Preocupante, por decir lo menos, que quien aspira a dirigir el destino de una nación de 53 millones de habitantes no quiera, o lo que es más grave aún, no tenga los argumentos para emitir un concepto alrededor de un episodio indignante, que se burla de las víctimas, que desnuda la corrupción alrededor del sistema carcelario y que prueba, de nuevo, la degradación social que subyace en el proyecto de paz total. Ese que, al igual que las otras apuestas de la administración Petro, ha asegurado públicamente Iván Cepeda, buscaría profundizar si resulta elegido en la próxima contienda electoral.
“De mí no esperen”: frase corta y contundente que debería retumbar en la cabeza de todos los colombianos aptos para votar este 31 de mayo. ¿Qué quiso decir el senador Cepeda? ¿De mí no esperen que ponga freno a la guachafita de los criminales? ¿De mí no esperen mano dura frente a los que infringen la ley? ¿De mí no esperen el replanteamiento de una estrategia que ha salido mal?

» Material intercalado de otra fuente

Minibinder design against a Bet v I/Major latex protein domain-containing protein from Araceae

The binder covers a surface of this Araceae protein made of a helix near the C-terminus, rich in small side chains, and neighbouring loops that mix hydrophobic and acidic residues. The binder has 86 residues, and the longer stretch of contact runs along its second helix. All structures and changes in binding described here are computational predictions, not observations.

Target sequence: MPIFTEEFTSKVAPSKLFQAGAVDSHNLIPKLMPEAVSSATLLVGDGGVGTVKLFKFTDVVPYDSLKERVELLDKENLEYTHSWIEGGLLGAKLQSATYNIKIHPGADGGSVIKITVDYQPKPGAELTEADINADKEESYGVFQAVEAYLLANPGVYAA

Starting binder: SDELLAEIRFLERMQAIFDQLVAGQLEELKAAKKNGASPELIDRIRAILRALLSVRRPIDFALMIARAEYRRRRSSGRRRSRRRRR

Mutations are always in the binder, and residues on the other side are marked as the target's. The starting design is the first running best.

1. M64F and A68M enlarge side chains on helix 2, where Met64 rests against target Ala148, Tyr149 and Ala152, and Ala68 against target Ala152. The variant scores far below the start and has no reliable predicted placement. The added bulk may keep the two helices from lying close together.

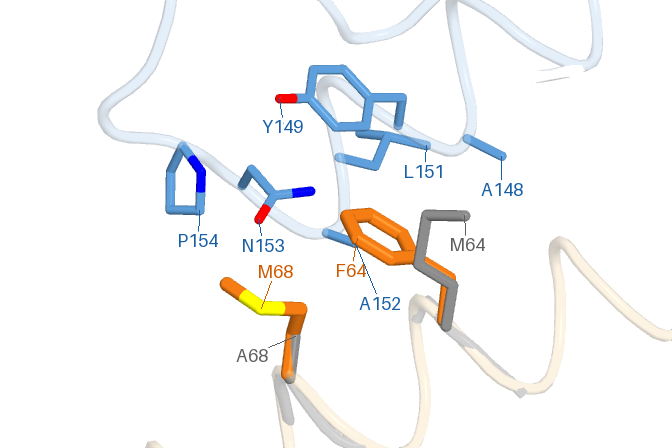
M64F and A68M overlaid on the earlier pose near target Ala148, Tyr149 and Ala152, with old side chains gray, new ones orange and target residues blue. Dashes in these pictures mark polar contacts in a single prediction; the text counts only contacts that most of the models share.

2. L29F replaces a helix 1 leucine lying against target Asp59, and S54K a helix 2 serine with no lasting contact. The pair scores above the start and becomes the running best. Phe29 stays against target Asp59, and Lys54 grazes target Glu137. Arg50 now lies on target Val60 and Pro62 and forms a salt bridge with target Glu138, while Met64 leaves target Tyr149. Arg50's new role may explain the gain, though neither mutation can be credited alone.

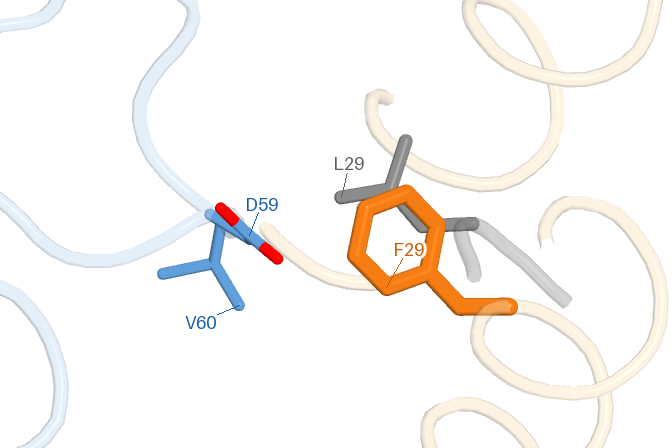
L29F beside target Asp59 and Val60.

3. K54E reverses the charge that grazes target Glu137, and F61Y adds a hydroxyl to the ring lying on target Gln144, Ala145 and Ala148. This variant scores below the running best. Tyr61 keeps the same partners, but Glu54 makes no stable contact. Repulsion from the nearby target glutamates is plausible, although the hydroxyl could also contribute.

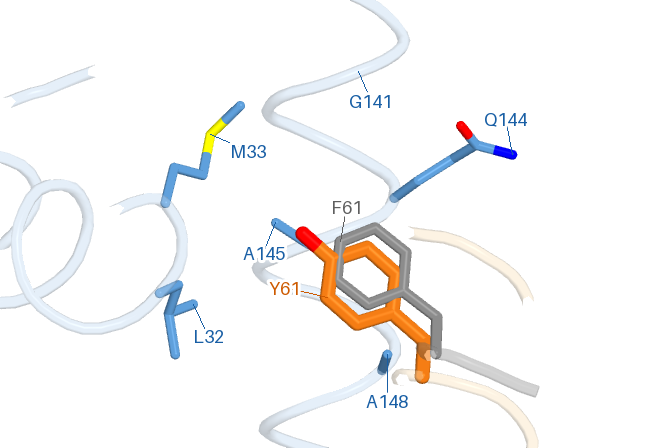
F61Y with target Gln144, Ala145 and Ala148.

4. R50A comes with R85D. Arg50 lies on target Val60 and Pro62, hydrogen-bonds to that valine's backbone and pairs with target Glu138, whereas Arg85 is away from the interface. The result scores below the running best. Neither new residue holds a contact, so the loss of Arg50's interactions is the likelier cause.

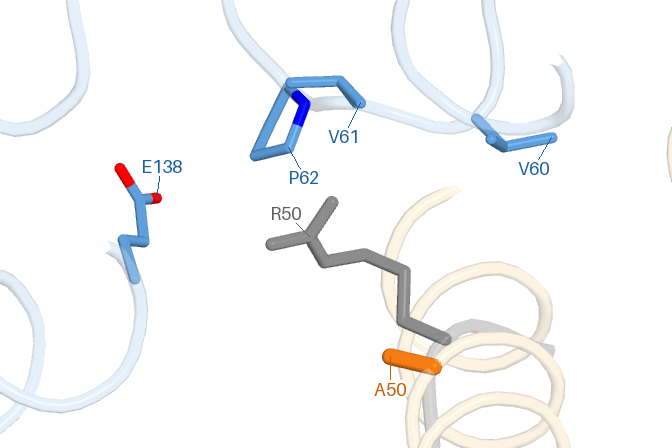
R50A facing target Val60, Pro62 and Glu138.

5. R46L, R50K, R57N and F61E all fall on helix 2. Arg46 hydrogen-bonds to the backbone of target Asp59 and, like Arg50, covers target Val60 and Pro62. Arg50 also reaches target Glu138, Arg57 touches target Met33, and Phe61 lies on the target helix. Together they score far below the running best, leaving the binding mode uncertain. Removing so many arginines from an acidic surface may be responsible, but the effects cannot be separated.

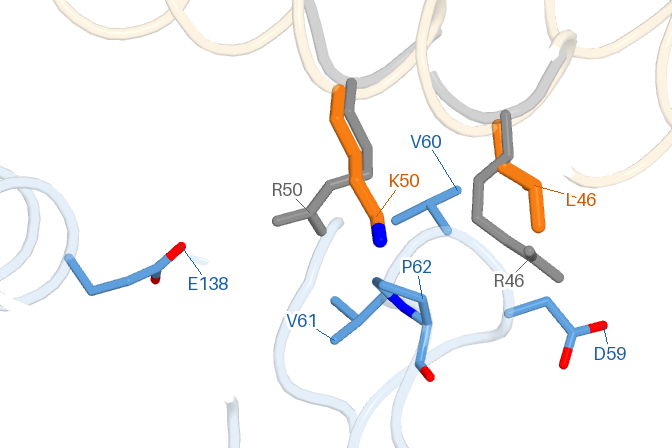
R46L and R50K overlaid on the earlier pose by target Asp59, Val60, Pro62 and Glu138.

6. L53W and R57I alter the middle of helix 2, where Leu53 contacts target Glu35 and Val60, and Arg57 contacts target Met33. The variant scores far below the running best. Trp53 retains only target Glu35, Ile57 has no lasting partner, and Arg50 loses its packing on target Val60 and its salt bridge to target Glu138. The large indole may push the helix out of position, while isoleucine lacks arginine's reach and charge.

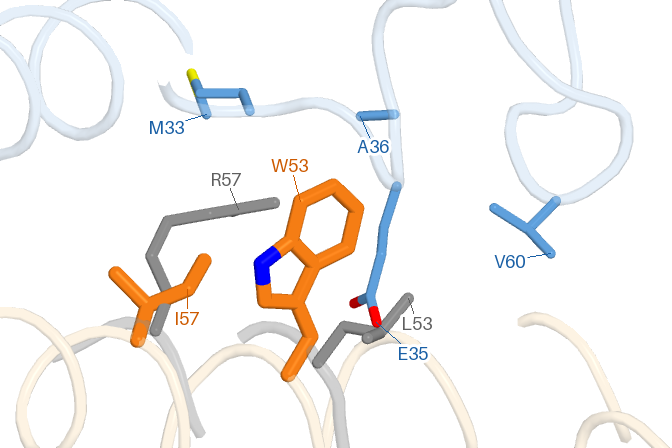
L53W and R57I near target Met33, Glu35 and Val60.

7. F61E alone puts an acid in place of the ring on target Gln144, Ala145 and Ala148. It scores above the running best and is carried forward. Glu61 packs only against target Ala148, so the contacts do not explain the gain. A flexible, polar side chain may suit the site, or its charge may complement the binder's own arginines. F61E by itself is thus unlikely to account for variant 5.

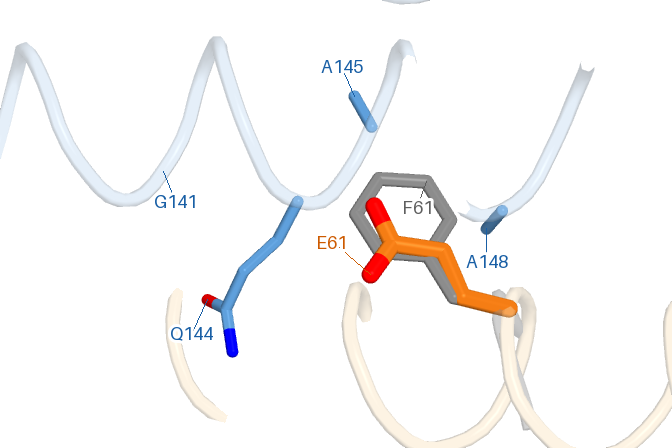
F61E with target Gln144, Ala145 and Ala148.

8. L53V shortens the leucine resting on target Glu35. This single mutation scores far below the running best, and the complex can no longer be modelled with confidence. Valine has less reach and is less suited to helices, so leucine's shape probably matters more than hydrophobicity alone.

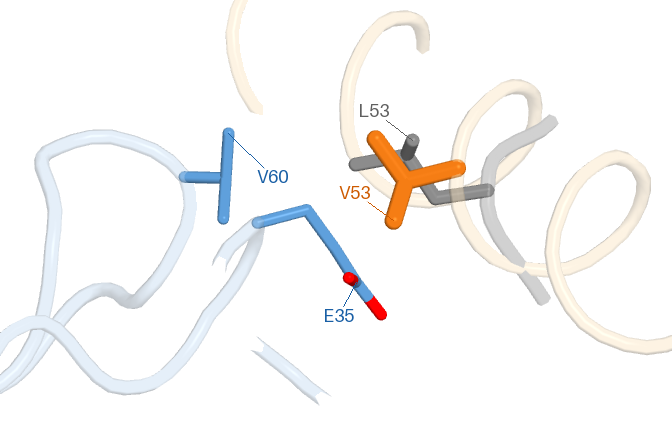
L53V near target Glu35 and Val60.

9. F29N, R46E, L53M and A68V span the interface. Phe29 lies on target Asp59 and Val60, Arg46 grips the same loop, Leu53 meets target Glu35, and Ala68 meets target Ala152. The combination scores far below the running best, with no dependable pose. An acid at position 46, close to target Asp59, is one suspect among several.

Tal parece que pretende desconocer el representante del partido de gobierno que los diálogos de paz urbana carecen de marco jurídico. Por más que intenten legitimarlos, mimetizando bajo la figura de voceros a cabecillas de peligrosas bandas delincuenciales, en realidad se trata de estructuras sin posibilidad de reconocimiento político. Lo sabe el avezado congresista, que ha encontrado en el silencio su mayor aliado para una conveniente ausencia del debate nacional alrededor de este y otros temas. En nombre de la paz no se puede mancillar la institucionalidad ni mucho menos, como ocurre ahora, instrumentalizar un deseo colectivo.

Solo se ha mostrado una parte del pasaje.